Data for review:
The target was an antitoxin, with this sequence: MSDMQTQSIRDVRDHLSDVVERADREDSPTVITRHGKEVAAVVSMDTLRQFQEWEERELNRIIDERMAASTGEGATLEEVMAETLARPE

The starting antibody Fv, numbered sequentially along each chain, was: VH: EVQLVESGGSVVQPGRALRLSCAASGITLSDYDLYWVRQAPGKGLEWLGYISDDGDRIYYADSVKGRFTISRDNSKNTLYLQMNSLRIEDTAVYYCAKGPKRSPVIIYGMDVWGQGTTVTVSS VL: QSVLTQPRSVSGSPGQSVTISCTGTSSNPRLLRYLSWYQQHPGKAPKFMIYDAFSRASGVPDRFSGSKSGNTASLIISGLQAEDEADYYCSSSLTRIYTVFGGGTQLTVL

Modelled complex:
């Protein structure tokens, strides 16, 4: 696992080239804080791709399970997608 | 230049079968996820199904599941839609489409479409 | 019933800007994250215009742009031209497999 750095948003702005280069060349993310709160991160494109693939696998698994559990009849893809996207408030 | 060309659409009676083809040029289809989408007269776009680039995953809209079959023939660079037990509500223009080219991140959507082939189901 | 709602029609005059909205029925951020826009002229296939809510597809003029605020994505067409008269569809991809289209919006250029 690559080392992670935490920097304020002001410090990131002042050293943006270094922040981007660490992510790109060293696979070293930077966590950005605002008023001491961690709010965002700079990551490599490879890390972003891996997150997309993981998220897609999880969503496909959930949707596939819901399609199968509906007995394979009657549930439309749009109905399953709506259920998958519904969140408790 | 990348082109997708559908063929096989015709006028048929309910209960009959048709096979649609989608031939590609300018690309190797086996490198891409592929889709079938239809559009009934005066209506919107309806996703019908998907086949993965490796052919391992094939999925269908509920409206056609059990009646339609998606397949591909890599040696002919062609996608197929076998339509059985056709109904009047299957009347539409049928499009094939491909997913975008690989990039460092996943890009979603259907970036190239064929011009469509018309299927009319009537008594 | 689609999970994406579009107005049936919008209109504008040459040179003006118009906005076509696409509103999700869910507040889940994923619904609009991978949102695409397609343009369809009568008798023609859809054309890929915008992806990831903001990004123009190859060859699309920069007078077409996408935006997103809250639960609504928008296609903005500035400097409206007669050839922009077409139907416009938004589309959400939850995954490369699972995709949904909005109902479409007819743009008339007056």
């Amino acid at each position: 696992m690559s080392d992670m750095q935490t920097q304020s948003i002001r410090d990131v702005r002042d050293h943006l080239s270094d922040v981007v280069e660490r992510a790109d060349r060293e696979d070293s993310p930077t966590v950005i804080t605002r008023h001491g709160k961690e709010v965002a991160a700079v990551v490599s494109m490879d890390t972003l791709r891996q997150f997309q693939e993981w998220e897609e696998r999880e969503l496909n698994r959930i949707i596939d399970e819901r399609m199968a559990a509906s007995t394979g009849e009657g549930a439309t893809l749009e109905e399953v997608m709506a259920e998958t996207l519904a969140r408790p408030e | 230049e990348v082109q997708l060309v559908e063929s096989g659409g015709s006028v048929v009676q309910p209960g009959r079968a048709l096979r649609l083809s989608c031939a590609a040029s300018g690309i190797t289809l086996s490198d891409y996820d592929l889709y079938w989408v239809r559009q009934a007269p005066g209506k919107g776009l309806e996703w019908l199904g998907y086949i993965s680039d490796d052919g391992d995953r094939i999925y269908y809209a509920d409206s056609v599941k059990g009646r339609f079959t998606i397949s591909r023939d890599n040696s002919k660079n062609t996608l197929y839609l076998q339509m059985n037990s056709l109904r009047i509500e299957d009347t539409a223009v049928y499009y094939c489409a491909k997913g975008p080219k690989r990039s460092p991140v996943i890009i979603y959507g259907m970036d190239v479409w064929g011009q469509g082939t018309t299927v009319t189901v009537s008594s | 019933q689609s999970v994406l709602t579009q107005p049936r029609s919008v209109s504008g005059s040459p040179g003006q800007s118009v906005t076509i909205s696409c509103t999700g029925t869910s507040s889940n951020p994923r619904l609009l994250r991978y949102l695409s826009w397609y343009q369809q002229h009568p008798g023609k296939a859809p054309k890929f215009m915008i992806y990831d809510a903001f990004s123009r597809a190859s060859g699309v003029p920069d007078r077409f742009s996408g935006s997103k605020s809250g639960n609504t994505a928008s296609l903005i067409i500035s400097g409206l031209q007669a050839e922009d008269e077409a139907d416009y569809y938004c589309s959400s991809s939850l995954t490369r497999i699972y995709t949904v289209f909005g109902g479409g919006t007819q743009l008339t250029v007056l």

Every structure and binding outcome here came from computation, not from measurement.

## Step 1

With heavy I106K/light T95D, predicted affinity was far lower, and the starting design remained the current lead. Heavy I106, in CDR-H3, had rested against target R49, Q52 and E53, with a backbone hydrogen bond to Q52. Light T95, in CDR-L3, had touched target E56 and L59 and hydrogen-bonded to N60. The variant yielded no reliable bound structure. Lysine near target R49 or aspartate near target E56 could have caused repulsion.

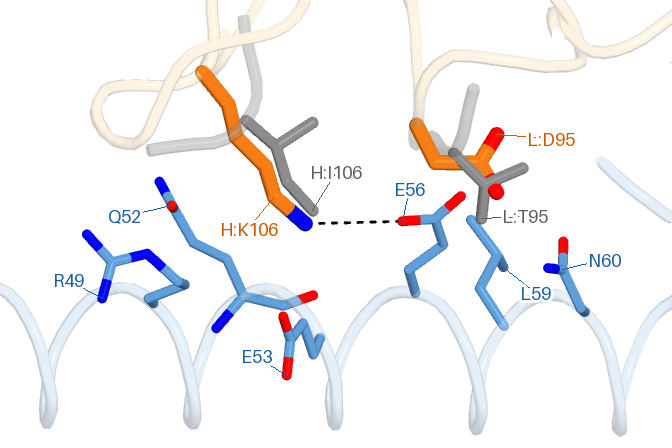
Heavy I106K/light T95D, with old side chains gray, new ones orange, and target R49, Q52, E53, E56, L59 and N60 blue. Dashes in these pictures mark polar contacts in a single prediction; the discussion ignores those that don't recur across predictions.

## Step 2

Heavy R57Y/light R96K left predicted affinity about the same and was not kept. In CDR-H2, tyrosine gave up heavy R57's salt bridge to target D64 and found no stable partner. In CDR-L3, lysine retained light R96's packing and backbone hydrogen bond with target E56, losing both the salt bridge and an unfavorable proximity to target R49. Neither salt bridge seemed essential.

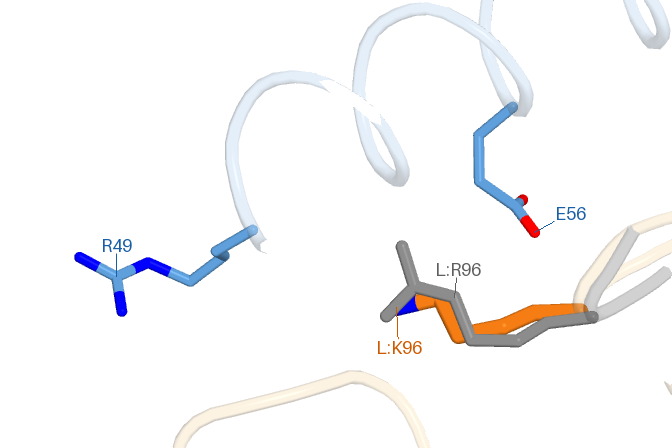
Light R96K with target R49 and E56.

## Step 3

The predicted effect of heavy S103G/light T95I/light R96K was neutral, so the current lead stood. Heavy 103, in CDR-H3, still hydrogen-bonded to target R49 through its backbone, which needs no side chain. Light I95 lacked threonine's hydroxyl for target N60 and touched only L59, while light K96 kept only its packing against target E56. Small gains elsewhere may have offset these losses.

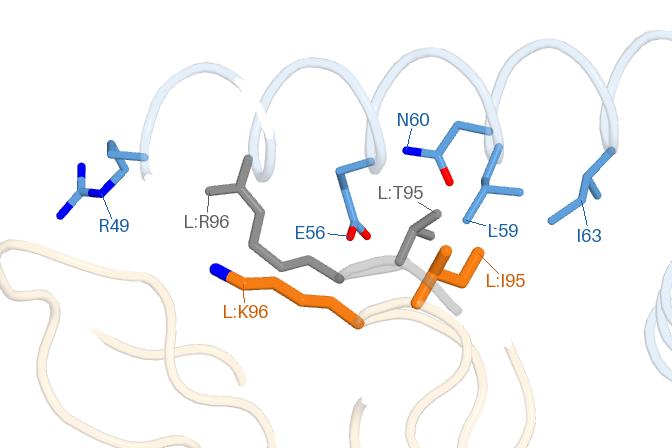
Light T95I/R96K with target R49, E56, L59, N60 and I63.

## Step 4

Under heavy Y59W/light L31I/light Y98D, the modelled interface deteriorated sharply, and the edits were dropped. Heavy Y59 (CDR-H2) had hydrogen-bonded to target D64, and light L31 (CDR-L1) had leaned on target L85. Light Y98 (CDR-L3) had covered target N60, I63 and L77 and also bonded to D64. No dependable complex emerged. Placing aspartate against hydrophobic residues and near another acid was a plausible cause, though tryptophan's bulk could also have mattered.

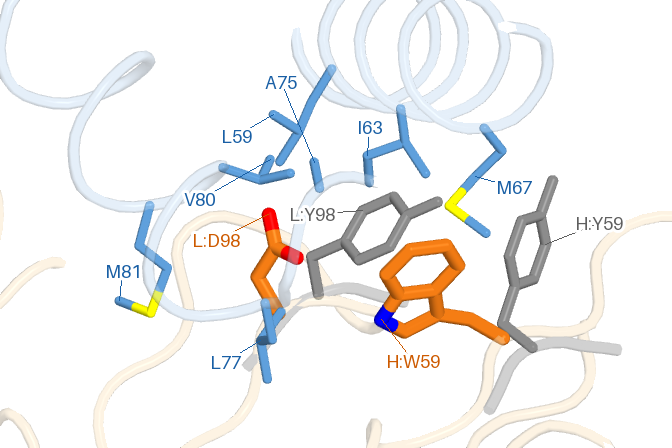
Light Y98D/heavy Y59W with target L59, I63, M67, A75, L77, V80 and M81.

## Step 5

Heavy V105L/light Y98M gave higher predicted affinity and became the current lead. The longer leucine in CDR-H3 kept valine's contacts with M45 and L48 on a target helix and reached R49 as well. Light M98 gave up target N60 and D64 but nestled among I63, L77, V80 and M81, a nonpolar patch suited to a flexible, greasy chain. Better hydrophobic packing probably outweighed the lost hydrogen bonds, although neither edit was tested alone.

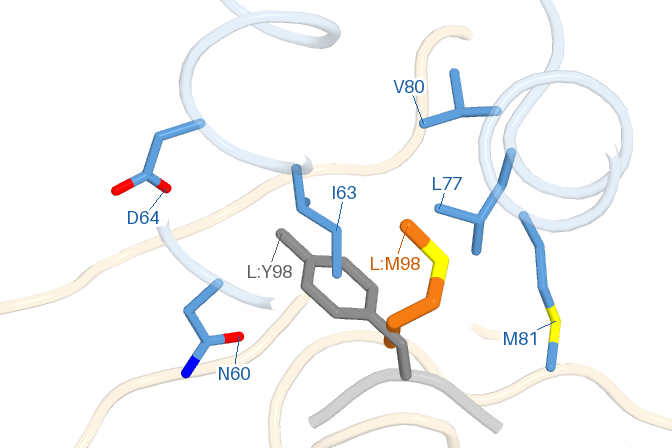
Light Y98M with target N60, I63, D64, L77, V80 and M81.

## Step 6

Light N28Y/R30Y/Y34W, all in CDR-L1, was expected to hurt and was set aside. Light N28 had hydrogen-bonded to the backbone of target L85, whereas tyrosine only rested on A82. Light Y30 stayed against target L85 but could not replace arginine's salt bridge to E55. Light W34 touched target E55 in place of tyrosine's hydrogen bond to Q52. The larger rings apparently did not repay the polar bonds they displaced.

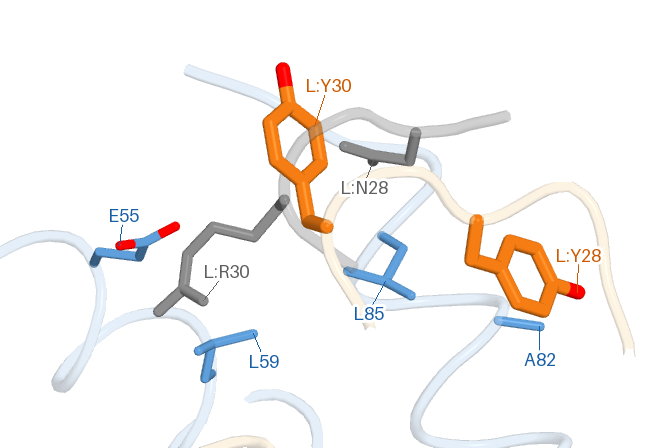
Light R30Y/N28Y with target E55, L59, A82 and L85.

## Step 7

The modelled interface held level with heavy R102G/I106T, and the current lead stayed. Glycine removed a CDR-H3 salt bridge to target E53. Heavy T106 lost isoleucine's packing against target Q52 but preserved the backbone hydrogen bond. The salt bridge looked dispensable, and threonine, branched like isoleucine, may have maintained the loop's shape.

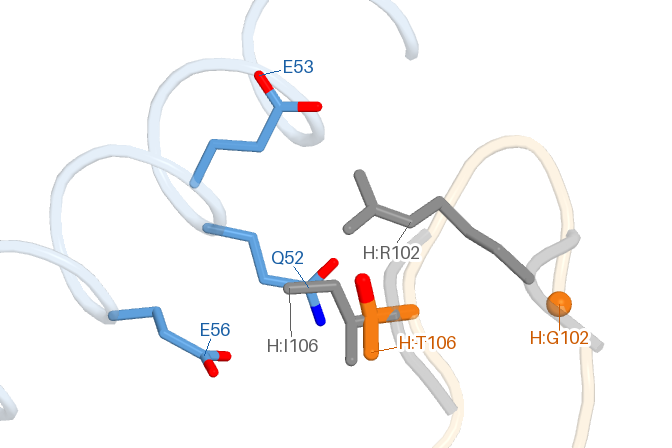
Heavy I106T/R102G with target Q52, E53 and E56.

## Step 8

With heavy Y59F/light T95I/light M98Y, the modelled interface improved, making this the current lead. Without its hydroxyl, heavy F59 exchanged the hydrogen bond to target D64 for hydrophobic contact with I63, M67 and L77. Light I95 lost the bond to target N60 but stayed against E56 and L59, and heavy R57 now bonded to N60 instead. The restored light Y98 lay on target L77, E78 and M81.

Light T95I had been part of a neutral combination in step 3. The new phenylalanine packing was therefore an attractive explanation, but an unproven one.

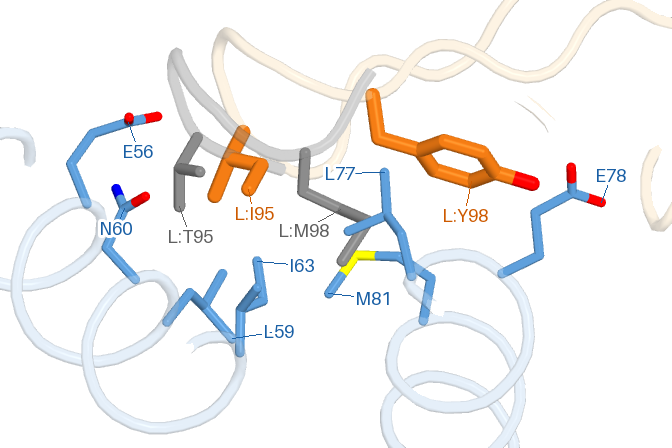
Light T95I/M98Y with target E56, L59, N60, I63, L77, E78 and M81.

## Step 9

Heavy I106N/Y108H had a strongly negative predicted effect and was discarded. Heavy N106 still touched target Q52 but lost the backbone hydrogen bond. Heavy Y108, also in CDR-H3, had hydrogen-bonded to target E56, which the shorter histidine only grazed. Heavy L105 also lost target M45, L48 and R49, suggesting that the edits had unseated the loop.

Exercise objective: The lines from the one with "Light T95I/M98Y with" through the end of the data above are to be set down exactly, with both boundary lines included and no other lines.

Response:
Light T95I/M98Y with target E56, L59, N60, I63, L77, E78 and M81.

## Step 9

Heavy I106N/Y108H had a strongly negative predicted effect and was discarded. Heavy N106 still touched target Q52 but lost the backbone hydrogen bond. Heavy Y108, also in CDR-H3, had hydrogen-bonded to target E56, which the shorter histidine only grazed. Heavy L105 also lost target M45, L48 and R49, suggesting that the edits had unseated the loop.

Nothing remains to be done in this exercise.